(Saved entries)
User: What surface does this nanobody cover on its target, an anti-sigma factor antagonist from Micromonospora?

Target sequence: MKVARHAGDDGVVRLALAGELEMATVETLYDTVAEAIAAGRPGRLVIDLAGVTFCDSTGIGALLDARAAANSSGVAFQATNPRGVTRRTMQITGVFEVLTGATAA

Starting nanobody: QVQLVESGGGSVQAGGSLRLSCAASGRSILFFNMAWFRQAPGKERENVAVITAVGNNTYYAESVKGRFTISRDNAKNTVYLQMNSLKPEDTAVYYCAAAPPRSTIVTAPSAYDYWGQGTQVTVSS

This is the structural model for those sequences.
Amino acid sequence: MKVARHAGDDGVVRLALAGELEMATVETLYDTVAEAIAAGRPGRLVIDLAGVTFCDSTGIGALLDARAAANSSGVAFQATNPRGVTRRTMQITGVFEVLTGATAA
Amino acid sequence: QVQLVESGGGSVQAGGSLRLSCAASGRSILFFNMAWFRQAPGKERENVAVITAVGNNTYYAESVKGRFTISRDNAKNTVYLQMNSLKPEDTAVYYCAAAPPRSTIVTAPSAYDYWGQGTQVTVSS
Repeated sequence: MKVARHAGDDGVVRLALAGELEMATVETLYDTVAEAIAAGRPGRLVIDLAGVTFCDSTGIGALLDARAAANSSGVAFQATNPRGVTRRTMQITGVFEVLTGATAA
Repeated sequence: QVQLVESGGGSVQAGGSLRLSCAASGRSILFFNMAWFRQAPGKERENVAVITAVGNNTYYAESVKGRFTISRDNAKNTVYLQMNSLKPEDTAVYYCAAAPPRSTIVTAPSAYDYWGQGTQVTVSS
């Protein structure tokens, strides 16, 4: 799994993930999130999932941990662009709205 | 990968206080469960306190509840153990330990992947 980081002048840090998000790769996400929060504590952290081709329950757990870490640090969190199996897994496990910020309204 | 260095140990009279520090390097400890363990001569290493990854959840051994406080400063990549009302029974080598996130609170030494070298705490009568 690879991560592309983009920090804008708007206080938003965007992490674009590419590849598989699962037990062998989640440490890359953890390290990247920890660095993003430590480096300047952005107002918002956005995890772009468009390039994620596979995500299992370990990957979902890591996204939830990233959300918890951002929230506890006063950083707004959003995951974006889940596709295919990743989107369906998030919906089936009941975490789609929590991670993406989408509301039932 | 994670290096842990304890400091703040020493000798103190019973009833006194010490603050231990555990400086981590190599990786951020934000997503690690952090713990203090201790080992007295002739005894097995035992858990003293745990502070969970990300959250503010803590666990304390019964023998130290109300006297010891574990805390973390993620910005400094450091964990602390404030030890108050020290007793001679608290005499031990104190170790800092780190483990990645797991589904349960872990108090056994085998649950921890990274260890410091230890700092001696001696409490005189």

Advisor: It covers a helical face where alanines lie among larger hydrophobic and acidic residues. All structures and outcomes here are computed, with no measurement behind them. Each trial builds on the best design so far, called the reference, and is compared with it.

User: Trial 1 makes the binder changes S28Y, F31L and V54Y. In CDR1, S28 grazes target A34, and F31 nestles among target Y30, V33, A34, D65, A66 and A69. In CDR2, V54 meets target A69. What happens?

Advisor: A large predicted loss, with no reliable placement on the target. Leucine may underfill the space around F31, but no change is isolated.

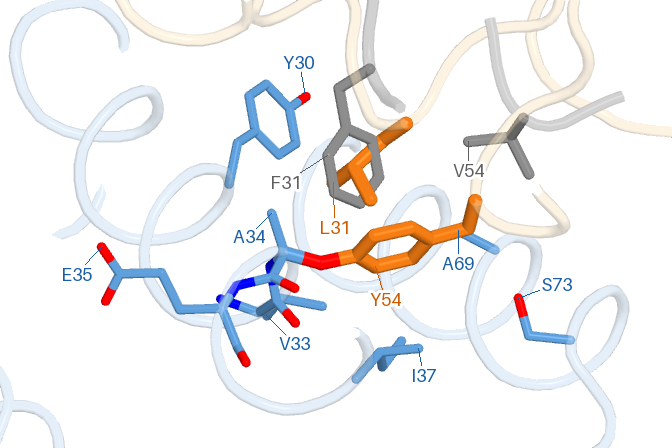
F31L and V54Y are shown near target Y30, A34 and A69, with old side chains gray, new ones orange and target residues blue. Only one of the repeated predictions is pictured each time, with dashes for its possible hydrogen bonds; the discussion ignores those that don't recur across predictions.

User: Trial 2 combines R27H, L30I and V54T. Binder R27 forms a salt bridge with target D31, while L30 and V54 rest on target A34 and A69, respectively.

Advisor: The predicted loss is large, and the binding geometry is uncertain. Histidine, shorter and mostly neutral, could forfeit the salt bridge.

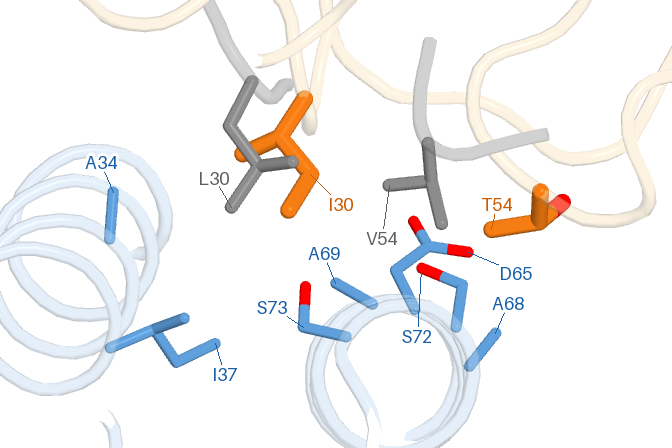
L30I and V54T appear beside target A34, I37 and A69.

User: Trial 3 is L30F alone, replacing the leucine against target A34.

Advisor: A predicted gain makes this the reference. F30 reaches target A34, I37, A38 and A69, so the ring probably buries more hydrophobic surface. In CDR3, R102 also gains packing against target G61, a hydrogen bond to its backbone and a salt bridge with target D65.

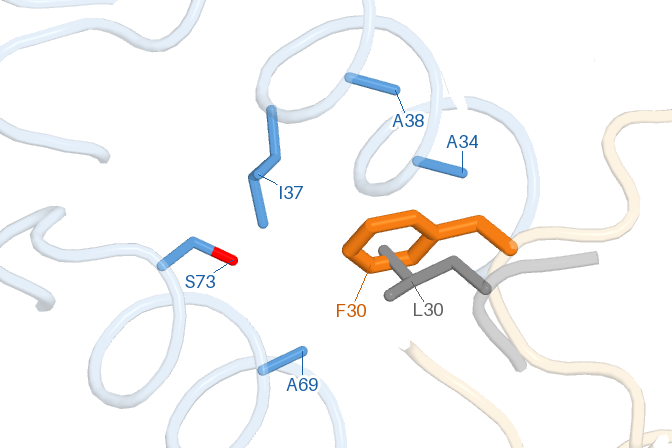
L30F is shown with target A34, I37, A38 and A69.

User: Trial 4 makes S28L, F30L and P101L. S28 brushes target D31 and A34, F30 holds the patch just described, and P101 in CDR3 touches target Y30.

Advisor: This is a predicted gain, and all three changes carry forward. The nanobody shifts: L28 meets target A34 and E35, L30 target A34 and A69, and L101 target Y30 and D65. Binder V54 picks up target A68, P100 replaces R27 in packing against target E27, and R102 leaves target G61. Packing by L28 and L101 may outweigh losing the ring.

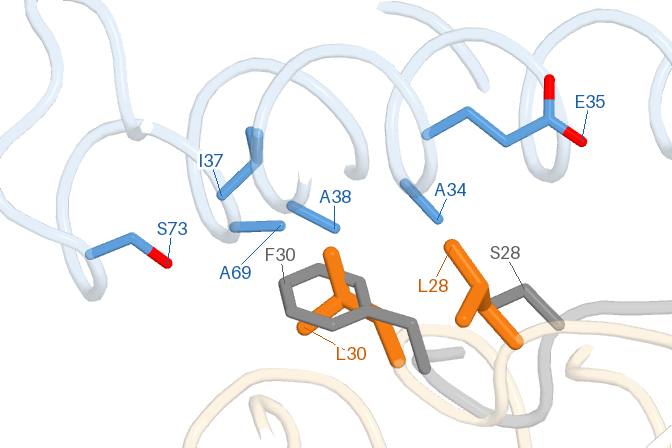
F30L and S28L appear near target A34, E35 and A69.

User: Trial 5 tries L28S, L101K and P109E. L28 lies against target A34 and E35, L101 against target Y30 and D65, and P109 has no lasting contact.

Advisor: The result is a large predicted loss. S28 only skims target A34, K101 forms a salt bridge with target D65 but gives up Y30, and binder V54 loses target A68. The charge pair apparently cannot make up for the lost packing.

*Instructions to follow*
Output only the lines above from the one containing "F31L and V54Y are" to the one containing "User: Trial 5", both included, exactly as written and with no pictures.

*Response to this exercise*
F31L and V54Y are shown near target Y30, A34 and A69, with old side chains gray, new ones orange and target residues blue. Only one of the repeated predictions is pictured each time, with dashes for its possible hydrogen bonds; the discussion ignores those that don't recur across predictions.

User: Trial 2 combines R27H, L30I and V54T. Binder R27 forms a salt bridge with target D31, while L30 and V54 rest on target A34 and A69, respectively.

Advisor: The predicted loss is large, and the binding geometry is uncertain. Histidine, shorter and mostly neutral, could forfeit the salt bridge.

L30I and V54T appear beside target A34, I37 and A69.

User: Trial 3 is L30F alone, replacing the leucine against target A34.

Advisor: A predicted gain makes this the reference. F30 reaches target A34, I37, A38 and A69, so the ring probably buries more hydrophobic surface. In CDR3, R102 also gains packing against target G61, a hydrogen bond to its backbone and a salt bridge with target D65.

L30F is shown with target A34, I37, A38 and A69.

User: Trial 4 makes S28L, F30L and P101L. S28 brushes target D31 and A34, F30 holds the patch just described, and P101 in CDR3 touches target Y30.

Advisor: This is a predicted gain, and all three changes carry forward. The nanobody shifts: L28 meets target A34 and E35, L30 target A34 and A69, and L101 target Y30 and D65. Binder V54 picks up target A68, P100 replaces R27 in packing against target E27, and R102 leaves target G61. Packing by L28 and L101 may outweigh losing the ring.

F30L and S28L appear near target A34, E35 and A69.

User: Trial 5 tries L28S, L101K and P109E. L28 lies against target A34 and E35, L101 against target Y30 and D65, and P109 has no lasting contact.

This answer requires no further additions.